- WHAT THE TASK REQUIRES -
Write out the entries below exactly, but only from the line containing "User: Could valine" through the line containing "Valine 58 to threonine, overlaid", and without the pictures.

- DATA FOR THIS TASK -
___
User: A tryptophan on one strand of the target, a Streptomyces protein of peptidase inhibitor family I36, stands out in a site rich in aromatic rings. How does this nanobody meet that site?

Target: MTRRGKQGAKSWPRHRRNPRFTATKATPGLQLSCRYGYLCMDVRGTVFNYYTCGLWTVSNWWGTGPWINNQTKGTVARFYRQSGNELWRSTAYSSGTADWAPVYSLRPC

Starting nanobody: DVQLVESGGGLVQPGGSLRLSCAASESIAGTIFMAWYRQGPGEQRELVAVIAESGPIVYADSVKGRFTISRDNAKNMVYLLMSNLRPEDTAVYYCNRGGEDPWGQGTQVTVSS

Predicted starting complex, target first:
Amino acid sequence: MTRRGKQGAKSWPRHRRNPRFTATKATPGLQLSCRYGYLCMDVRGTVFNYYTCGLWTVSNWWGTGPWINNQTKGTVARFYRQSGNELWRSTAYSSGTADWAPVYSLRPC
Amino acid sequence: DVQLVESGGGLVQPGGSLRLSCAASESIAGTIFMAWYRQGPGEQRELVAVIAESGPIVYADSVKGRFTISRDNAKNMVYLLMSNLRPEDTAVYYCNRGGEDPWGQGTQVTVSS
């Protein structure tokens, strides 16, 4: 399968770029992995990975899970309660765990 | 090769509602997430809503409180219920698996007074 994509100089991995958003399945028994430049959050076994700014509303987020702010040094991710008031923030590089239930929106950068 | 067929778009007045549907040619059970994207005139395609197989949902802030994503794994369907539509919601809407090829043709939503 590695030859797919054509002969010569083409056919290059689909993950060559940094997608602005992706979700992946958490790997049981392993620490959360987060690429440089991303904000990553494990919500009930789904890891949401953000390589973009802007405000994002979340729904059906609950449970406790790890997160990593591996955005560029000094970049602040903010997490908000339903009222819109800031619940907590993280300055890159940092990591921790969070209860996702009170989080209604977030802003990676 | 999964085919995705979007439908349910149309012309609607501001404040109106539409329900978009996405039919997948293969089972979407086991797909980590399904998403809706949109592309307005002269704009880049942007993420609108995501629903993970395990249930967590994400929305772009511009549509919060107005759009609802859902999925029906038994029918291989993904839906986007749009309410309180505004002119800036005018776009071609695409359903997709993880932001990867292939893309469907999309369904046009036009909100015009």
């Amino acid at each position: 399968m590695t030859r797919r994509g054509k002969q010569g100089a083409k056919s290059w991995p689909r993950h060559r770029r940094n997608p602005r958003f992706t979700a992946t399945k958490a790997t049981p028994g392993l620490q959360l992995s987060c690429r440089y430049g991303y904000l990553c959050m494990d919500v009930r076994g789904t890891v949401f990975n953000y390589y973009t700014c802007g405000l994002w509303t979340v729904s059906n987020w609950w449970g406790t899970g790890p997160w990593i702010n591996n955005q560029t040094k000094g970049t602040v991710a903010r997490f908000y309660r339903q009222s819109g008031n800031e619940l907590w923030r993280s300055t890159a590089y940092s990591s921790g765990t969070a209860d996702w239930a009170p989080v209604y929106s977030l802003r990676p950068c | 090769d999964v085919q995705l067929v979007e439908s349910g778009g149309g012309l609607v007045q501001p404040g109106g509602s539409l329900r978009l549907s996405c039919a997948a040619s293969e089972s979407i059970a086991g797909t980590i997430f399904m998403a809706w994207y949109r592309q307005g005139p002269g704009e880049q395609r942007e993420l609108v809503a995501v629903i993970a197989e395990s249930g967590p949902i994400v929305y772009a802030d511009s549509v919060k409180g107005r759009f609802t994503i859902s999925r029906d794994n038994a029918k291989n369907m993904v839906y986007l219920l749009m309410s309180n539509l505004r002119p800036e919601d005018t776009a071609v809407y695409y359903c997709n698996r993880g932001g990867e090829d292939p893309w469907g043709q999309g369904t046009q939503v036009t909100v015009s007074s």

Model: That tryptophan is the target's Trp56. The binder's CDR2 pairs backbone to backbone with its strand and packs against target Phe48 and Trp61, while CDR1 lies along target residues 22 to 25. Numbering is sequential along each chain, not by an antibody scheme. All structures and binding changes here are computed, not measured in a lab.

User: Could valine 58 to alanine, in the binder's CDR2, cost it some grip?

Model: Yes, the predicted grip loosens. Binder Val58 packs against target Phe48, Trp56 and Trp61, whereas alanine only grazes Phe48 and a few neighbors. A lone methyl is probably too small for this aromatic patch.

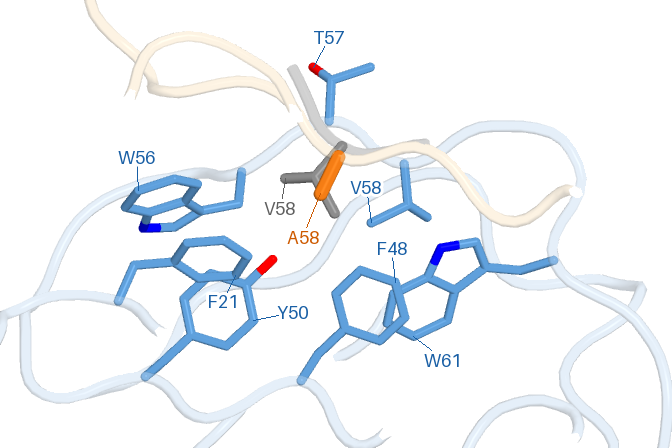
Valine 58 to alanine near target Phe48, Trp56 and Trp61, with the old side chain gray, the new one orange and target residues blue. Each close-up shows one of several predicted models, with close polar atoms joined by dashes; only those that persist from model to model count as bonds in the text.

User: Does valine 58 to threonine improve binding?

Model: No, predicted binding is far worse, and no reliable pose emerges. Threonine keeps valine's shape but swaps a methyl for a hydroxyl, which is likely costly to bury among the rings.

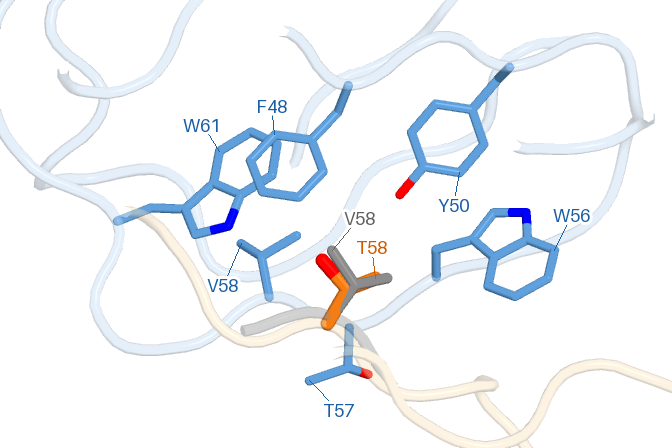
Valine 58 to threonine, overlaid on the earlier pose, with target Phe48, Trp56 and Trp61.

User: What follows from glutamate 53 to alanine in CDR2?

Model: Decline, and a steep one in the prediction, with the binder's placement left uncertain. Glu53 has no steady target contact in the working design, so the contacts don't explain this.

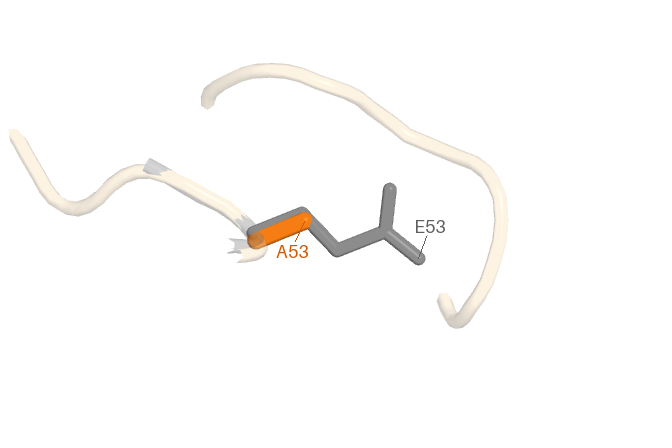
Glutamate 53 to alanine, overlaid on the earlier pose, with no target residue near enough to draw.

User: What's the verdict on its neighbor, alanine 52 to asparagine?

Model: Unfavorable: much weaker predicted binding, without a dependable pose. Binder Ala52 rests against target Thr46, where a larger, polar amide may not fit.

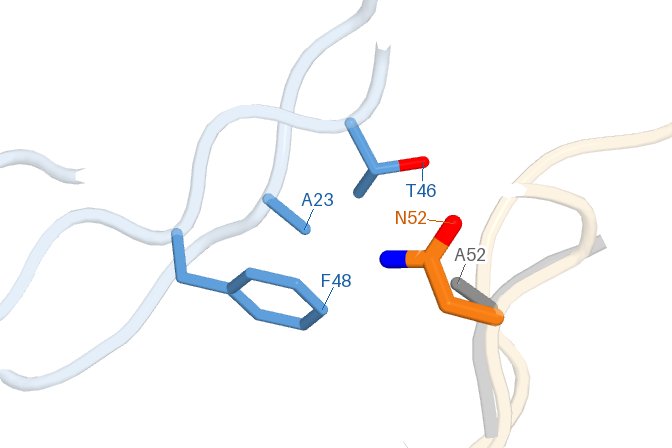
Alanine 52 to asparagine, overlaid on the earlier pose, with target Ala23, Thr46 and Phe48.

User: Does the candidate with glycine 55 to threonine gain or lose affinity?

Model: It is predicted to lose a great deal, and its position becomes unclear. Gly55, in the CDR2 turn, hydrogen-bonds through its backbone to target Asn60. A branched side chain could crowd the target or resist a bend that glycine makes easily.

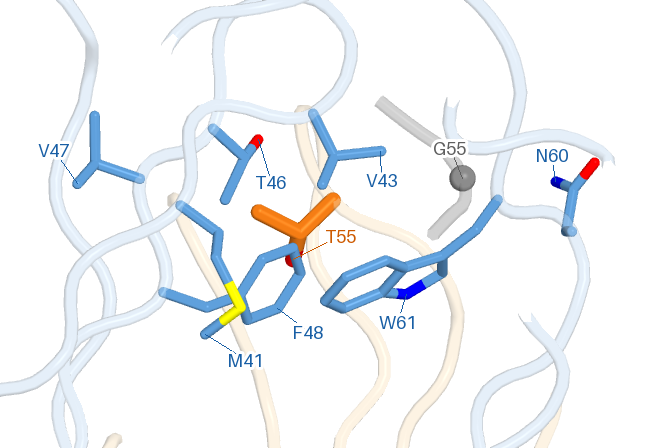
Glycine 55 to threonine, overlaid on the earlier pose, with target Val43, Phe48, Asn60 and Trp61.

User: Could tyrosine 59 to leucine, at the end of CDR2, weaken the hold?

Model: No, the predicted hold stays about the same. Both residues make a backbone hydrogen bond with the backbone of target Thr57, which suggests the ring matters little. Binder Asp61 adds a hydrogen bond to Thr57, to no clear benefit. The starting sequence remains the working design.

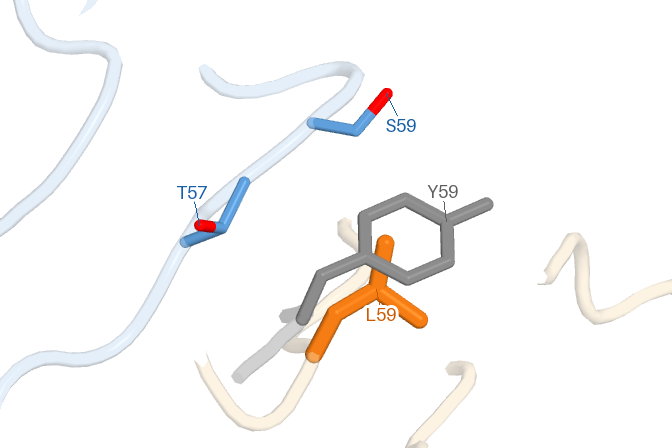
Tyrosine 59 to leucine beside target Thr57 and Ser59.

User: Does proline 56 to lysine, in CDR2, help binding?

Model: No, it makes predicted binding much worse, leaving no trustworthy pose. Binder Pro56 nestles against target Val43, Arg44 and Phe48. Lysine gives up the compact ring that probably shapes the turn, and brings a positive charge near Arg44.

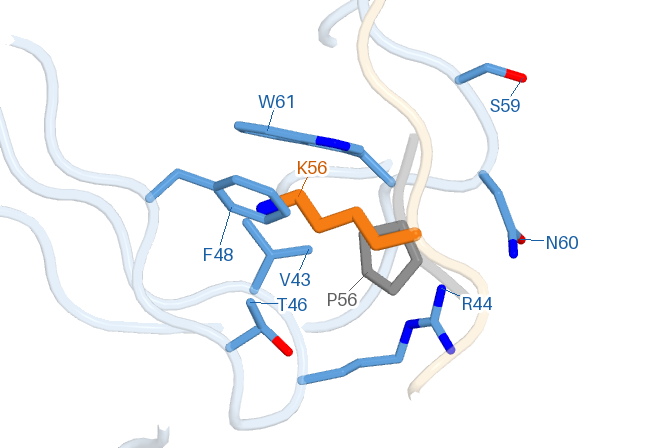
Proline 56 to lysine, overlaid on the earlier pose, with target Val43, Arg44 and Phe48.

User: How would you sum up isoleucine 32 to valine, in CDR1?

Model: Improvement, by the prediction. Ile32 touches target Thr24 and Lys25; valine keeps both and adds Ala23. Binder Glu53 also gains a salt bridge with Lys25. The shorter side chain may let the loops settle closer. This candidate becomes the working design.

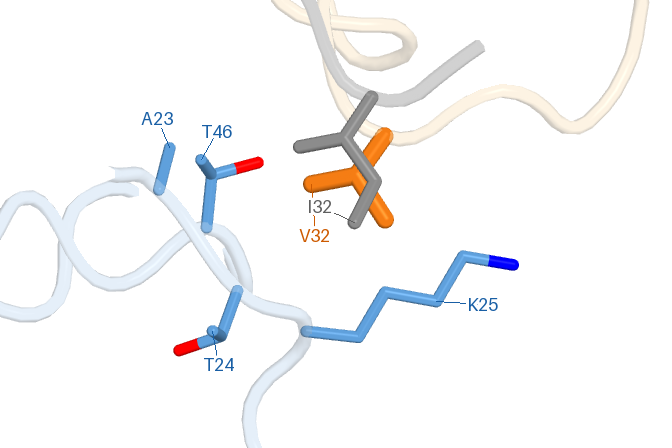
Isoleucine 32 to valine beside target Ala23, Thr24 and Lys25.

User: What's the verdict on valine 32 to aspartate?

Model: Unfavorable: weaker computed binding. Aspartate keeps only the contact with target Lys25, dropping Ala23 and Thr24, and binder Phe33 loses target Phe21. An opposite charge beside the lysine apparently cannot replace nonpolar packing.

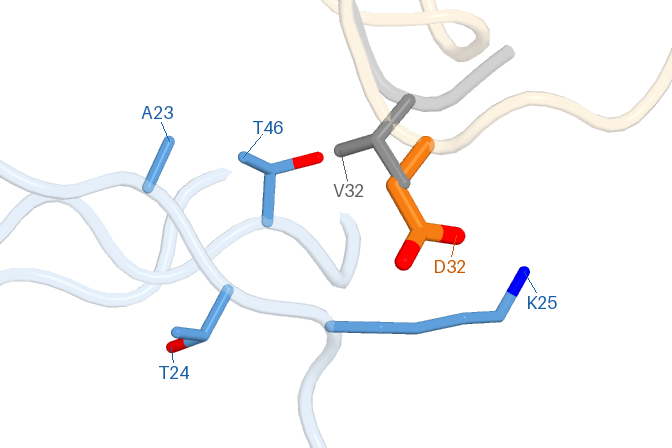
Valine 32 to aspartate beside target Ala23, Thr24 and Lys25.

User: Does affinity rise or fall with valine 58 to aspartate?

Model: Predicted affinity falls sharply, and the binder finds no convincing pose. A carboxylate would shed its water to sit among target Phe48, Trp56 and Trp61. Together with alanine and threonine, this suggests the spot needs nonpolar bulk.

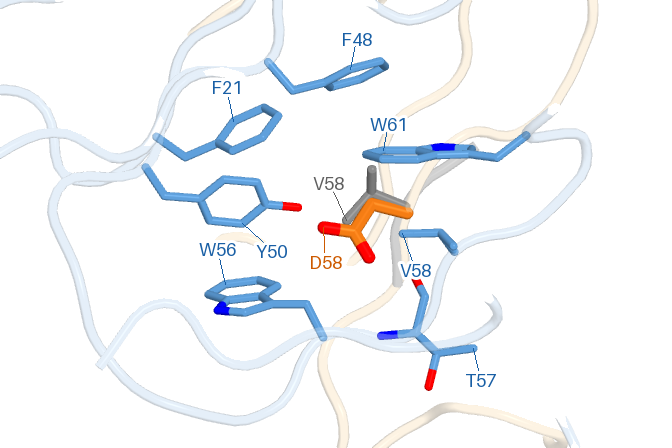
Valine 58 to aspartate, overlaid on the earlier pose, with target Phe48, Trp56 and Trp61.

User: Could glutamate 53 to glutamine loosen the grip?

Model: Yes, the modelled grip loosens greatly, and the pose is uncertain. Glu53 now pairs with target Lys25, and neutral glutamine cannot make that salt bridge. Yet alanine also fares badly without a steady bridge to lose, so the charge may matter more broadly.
___
- ANSWER TO THIS EXERCISE -
User: Could valine 58 to alanine, in the binder's CDR2, cost it some grip?

Model: Yes, the predicted grip loosens. Binder Val58 packs against target Phe48, Trp56 and Trp61, whereas alanine only grazes Phe48 and a few neighbors. A lone methyl is probably too small for this aromatic patch.

Valine 58 to alanine near target Phe48, Trp56 and Trp61, with the old side chain gray, the new one orange and target residues blue. Each close-up shows one of several predicted models, with close polar atoms joined by dashes; only those that persist from model to model count as bonds in the text.

User: Does valine 58 to threonine improve binding?

Model: No, predicted binding is far worse, and no reliable pose emerges. Threonine keeps valine's shape but swaps a methyl for a hydroxyl, which is likely costly to bury among the rings.

Valine 58 to threonine, overlaid on the earlier pose, with target Phe48, Trp56 and Trp61.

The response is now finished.